Tuesday, June 28, 2011

UK ports ready for greener future

UK ports can play a crucial role in reducing greenhouse gas emissions in the industry’s hugely complex supply chains, according to new research by the University of Hull (UoH).

The university mapped the environmental actions of 72 UK port locations and compared them with those carried out by leading ports overseas.

The research said that with more than 50% of global container traffic being controlled by 20 major ports companies, ports could take a leading role in bringing about major reductions in greenhouse gas emissions from shipping.

Although shipping is a relatively clean form of freight, in 2007, international shipping accounted for 2.7% of global carbon emissions, according to report by the International Maritime Organisation.

Dr Patrick Rigot-Muller, from the UoH Business School, said: “There is scope to reduce carbon emissions in the maritime industry by between 25% and 75%, using a range of technical and operational measures,” he said.

Existing measures include the use of “green passports” that offered reduced port fees for vessels meeting specified environmental requirements for emissions.
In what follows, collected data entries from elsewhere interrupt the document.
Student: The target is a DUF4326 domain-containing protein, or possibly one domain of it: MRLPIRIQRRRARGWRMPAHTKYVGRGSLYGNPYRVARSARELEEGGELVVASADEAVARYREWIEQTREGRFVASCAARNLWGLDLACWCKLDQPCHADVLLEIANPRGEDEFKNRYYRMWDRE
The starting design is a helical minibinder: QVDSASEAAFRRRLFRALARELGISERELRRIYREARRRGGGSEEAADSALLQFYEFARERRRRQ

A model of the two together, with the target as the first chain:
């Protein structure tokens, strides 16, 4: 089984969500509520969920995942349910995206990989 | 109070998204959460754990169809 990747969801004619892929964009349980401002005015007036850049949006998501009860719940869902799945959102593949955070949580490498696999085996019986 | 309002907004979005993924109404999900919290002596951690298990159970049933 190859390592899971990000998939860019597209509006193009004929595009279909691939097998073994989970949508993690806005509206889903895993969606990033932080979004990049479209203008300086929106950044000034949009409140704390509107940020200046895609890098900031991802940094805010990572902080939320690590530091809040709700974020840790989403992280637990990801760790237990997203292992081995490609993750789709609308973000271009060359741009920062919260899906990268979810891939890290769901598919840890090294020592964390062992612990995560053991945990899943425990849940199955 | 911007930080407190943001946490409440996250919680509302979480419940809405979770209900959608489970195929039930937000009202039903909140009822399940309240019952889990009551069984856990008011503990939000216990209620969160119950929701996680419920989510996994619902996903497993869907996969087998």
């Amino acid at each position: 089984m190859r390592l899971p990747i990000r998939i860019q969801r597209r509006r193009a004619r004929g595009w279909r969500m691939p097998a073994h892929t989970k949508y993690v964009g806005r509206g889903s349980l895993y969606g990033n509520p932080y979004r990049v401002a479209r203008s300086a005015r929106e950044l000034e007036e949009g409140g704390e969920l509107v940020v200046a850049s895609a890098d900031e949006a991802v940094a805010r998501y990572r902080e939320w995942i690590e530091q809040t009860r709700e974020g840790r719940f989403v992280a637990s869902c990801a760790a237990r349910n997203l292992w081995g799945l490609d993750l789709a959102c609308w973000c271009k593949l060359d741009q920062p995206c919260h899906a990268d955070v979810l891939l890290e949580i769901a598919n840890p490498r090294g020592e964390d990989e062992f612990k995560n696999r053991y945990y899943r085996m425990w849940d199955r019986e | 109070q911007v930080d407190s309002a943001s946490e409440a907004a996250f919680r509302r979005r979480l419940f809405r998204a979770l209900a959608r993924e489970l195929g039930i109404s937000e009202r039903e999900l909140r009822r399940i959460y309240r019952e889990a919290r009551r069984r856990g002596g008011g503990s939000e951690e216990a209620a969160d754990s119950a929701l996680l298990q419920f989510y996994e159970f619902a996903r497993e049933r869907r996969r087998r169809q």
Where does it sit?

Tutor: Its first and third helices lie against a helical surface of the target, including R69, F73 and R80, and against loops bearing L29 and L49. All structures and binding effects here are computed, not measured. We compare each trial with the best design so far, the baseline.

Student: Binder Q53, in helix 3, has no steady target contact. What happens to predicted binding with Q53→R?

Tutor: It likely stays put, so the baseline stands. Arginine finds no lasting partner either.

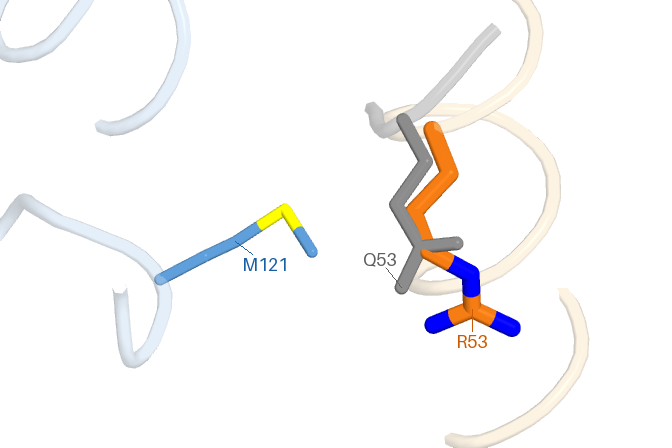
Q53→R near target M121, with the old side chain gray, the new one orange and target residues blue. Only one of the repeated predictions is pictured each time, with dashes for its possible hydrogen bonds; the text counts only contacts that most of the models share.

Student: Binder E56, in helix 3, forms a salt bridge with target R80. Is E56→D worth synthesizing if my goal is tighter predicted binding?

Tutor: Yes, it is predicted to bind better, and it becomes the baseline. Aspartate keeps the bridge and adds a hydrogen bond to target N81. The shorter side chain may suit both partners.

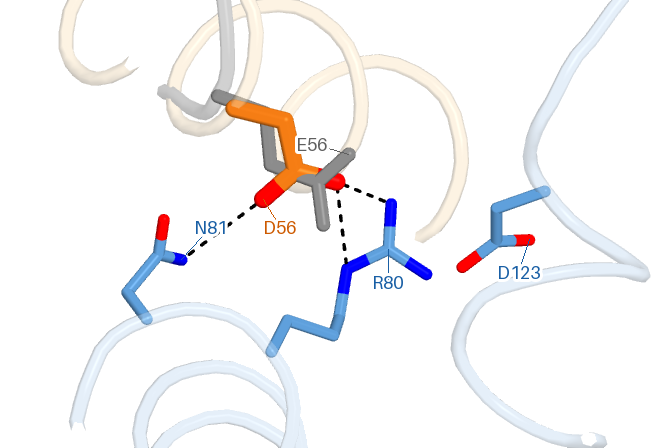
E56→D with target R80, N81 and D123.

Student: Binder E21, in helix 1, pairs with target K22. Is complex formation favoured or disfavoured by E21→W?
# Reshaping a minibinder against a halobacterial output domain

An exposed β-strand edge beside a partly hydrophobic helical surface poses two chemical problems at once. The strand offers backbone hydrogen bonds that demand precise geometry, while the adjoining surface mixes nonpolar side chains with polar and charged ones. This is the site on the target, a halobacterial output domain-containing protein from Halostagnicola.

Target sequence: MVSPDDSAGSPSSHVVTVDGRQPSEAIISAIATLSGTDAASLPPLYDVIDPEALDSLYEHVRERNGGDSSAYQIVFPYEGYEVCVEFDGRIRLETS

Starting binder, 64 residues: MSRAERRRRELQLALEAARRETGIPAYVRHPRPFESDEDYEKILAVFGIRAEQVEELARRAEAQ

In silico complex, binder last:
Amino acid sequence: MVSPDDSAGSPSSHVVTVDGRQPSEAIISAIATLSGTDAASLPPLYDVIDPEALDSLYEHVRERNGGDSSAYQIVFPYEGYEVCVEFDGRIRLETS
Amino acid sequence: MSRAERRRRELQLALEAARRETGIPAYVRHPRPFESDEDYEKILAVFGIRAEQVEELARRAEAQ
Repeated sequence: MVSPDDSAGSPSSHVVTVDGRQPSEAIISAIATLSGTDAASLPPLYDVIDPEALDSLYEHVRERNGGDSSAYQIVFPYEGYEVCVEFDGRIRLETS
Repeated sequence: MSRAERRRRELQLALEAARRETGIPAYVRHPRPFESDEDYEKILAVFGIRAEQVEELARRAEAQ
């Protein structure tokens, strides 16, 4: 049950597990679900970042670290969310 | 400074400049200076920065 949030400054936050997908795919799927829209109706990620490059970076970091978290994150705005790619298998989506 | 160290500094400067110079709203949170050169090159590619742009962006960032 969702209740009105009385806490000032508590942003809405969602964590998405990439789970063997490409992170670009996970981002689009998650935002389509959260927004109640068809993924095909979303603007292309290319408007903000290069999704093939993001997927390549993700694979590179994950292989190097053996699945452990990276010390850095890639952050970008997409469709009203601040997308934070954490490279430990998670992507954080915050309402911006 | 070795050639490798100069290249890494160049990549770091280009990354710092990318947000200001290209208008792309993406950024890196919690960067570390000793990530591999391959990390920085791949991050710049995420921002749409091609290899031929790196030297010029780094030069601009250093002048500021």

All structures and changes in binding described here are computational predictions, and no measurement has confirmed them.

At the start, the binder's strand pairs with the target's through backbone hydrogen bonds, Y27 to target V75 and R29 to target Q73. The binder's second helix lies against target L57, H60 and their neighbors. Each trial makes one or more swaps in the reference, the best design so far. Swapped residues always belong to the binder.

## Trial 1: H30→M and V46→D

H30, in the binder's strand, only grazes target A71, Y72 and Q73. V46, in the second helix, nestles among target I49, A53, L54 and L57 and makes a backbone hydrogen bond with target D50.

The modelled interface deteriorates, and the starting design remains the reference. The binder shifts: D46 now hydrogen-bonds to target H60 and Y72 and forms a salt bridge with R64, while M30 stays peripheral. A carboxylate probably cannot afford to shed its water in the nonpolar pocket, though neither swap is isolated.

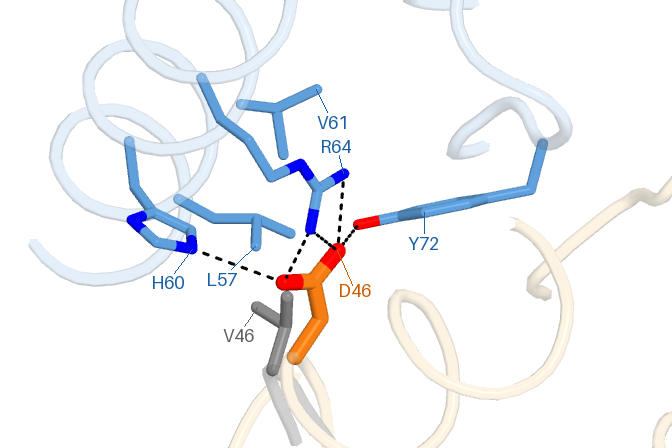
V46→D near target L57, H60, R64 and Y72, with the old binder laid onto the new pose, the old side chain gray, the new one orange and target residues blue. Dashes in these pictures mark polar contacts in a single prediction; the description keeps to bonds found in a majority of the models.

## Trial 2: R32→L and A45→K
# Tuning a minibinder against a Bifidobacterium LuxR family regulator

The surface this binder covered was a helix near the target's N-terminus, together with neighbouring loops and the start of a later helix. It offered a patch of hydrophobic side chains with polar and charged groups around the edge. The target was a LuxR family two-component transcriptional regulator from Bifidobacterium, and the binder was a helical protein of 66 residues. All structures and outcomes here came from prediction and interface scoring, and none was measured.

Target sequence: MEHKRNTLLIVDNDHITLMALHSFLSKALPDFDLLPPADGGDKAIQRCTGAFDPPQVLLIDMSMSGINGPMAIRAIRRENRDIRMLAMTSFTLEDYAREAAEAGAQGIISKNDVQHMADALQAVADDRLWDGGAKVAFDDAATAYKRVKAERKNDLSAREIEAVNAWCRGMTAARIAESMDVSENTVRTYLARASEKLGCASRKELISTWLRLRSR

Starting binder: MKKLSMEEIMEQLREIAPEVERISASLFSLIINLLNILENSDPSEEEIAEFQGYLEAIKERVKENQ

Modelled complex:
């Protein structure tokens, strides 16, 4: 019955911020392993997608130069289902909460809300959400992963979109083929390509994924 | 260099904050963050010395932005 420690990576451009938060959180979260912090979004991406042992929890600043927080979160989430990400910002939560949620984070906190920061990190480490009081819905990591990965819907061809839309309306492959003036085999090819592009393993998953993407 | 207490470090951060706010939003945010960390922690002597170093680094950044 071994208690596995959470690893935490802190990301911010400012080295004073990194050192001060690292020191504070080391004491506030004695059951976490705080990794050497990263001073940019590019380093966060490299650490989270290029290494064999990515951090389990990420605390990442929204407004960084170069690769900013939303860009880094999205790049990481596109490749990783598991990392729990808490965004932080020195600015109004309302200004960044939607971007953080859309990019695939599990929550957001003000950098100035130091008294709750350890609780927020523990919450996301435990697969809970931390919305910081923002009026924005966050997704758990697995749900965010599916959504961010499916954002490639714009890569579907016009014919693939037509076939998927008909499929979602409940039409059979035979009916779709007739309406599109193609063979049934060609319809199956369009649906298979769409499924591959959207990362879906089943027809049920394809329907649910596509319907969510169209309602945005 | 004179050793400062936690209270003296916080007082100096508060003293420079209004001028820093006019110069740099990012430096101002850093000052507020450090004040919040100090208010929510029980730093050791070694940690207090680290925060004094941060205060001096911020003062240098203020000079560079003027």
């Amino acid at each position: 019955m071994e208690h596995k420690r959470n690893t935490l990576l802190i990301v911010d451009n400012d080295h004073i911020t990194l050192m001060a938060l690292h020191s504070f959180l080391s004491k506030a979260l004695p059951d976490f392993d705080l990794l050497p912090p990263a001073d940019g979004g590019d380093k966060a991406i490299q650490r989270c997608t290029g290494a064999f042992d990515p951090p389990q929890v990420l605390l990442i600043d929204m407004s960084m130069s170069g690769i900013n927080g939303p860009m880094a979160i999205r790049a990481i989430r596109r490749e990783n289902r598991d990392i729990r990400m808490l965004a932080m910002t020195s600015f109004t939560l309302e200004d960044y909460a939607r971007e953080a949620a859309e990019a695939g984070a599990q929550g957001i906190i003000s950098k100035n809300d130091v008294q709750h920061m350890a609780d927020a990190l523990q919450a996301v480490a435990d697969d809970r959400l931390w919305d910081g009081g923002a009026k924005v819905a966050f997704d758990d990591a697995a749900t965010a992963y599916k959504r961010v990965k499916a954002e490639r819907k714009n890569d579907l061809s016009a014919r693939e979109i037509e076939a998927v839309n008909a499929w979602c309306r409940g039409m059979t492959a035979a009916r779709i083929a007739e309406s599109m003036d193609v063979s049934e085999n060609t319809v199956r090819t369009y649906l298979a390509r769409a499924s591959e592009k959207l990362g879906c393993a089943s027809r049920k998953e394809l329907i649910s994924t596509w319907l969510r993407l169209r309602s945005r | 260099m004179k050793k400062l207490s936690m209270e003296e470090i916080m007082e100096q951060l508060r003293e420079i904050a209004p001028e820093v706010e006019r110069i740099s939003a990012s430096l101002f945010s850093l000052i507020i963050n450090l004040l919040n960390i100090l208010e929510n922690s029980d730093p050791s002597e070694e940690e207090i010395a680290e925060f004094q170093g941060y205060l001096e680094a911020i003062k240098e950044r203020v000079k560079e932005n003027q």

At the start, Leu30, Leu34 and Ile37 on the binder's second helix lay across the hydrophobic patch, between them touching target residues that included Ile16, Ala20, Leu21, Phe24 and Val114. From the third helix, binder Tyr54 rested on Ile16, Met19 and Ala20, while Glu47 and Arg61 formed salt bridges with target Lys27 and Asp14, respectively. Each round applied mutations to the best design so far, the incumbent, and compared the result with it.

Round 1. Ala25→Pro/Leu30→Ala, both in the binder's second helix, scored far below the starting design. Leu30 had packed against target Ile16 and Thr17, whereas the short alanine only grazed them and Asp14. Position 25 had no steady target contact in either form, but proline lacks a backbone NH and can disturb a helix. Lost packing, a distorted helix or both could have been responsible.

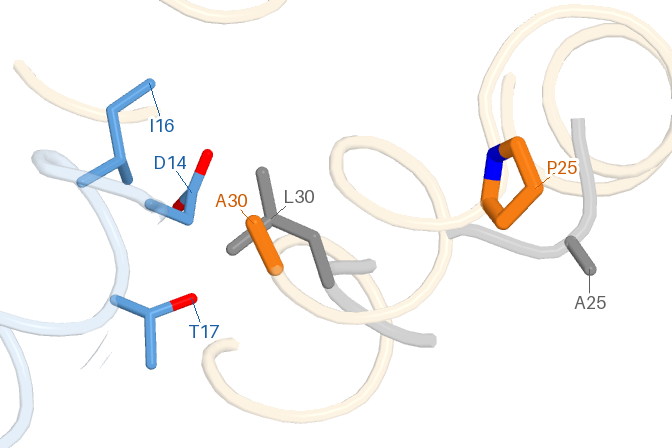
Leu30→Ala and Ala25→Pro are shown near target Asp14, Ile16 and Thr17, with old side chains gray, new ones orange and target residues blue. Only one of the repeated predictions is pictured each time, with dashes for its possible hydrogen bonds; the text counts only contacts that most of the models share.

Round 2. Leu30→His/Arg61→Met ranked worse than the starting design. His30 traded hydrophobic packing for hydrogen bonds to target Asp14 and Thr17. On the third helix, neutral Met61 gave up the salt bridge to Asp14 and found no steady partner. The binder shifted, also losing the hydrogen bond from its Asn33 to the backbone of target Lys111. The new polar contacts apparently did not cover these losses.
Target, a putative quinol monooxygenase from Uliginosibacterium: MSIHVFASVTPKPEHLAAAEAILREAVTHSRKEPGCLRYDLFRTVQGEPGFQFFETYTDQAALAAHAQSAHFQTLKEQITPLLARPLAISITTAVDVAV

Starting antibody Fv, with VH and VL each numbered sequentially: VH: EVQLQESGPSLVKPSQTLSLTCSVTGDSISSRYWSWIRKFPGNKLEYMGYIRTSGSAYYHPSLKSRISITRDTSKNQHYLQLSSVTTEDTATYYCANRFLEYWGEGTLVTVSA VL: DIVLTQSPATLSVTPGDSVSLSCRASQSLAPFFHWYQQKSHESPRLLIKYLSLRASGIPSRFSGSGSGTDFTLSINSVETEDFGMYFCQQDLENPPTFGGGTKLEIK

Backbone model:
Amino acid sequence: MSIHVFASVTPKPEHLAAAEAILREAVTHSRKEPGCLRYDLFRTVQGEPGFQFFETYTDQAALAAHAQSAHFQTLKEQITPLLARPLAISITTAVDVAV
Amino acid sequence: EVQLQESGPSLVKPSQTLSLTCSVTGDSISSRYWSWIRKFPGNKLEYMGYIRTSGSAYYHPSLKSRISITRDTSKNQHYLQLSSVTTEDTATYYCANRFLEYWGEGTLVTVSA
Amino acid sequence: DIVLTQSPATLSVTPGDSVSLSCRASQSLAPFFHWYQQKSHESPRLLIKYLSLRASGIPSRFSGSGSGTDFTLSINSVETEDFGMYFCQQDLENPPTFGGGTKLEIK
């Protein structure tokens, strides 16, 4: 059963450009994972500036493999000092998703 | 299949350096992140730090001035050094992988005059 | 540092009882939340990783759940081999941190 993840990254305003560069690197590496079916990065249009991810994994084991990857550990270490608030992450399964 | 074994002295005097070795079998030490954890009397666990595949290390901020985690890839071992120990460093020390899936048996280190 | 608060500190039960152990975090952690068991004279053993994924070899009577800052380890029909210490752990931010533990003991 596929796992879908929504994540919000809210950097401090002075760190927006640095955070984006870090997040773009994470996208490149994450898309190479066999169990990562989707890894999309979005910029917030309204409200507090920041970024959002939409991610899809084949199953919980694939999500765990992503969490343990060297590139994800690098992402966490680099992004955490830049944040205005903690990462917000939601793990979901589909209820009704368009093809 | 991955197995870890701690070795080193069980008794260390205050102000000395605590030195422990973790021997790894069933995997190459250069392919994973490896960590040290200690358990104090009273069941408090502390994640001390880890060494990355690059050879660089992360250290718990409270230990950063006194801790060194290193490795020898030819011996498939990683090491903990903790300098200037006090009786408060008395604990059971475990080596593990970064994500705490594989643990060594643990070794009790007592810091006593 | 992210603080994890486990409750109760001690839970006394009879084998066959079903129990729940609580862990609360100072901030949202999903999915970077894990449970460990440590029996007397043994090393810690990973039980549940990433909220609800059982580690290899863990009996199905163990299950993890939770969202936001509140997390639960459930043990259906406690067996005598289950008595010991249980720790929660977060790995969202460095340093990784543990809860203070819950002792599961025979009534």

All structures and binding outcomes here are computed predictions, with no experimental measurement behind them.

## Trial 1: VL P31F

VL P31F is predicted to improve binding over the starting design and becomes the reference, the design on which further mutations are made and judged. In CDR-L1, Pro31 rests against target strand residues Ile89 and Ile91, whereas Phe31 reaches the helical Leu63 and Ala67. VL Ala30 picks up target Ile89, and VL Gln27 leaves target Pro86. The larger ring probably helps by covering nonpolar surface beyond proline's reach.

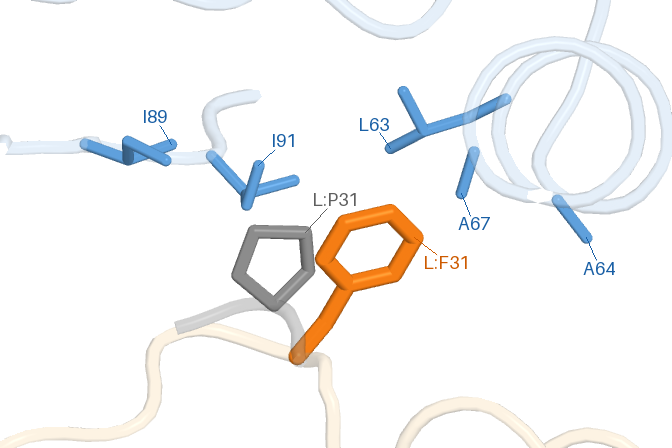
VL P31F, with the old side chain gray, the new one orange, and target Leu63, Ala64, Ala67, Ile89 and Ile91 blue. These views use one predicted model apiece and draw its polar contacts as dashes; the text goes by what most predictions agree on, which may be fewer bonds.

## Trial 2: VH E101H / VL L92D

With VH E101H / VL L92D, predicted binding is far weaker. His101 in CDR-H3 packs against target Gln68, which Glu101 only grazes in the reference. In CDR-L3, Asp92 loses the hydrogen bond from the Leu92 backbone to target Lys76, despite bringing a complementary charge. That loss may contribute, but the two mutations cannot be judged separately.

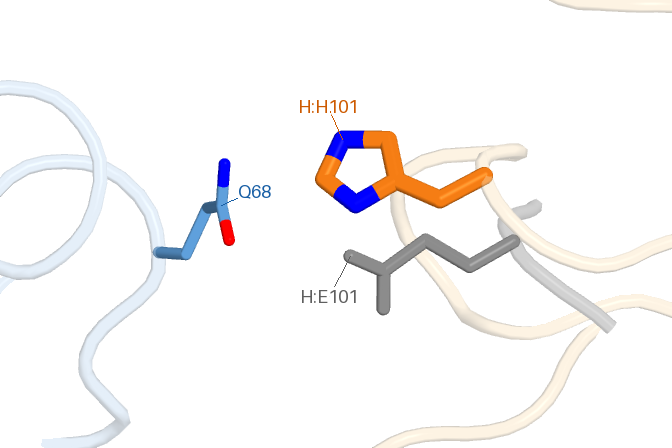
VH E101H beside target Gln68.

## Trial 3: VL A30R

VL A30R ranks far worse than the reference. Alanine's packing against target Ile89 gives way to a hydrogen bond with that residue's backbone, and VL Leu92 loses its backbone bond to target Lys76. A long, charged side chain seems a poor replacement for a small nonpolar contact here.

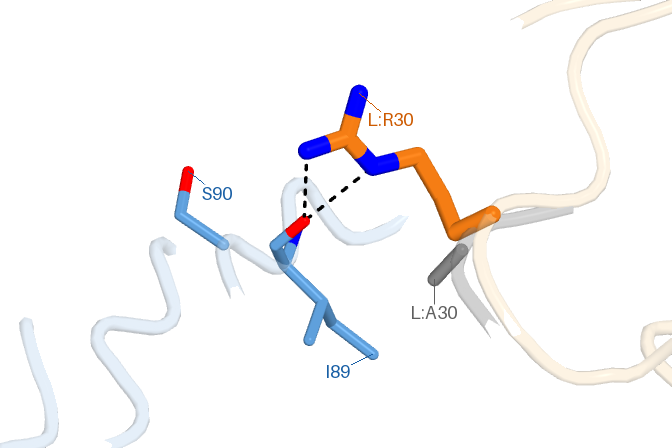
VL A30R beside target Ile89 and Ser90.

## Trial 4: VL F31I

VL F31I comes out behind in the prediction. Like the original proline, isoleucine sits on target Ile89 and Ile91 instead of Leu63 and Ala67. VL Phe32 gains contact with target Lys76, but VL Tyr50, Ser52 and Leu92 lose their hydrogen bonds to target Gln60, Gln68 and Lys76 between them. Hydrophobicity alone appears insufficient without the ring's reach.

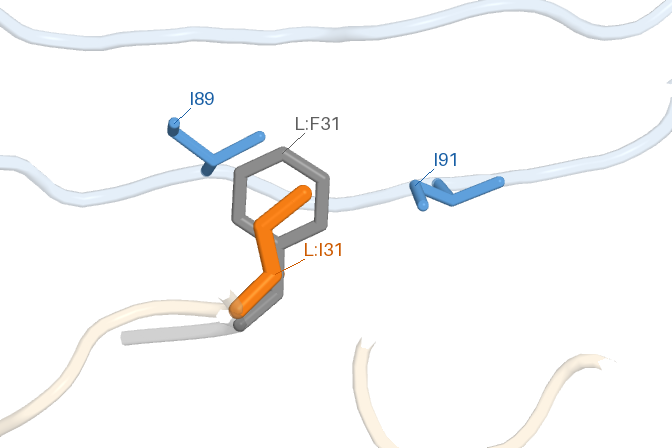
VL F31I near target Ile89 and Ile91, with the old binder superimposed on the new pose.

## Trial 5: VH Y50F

This is currently used at four Dutch ports.

Cold-Ironing is another measure currently in use. The report said: “This is far more efficient than generating power on board ships for heat, lighting and other operations

“If energy from the grid is from sustainable sources, the environmental benefit is even greater.”

Truck control and vehicle booking systems are in use at the US port of Los Angeles. This reduces carbon emissions by providing time slots for haulage vehicles to be at the quayside, limiting the amount of time spent in port with engines running. It has reportedly reduced port truck emissions by 70%.

David Gibbs, a Professor at the UoH said: “There is a good track record of shipping companies working in partnership with port operators to improve environmental standards, given the right incentives.”

However, he said, for agreements to be effective, they would have to be adopted at a Europe-wide level.

“The UK, such as any country, should act carefully on taking unilateral decisions, since the ports industry is a very competitive market.

“For example, an environmental levy through UK ports could divert traffic to continental ports with the final leg being done by road. This scenario would be much worse in terms of carbon emissions.

“So, as always, there is a balance to be struck.”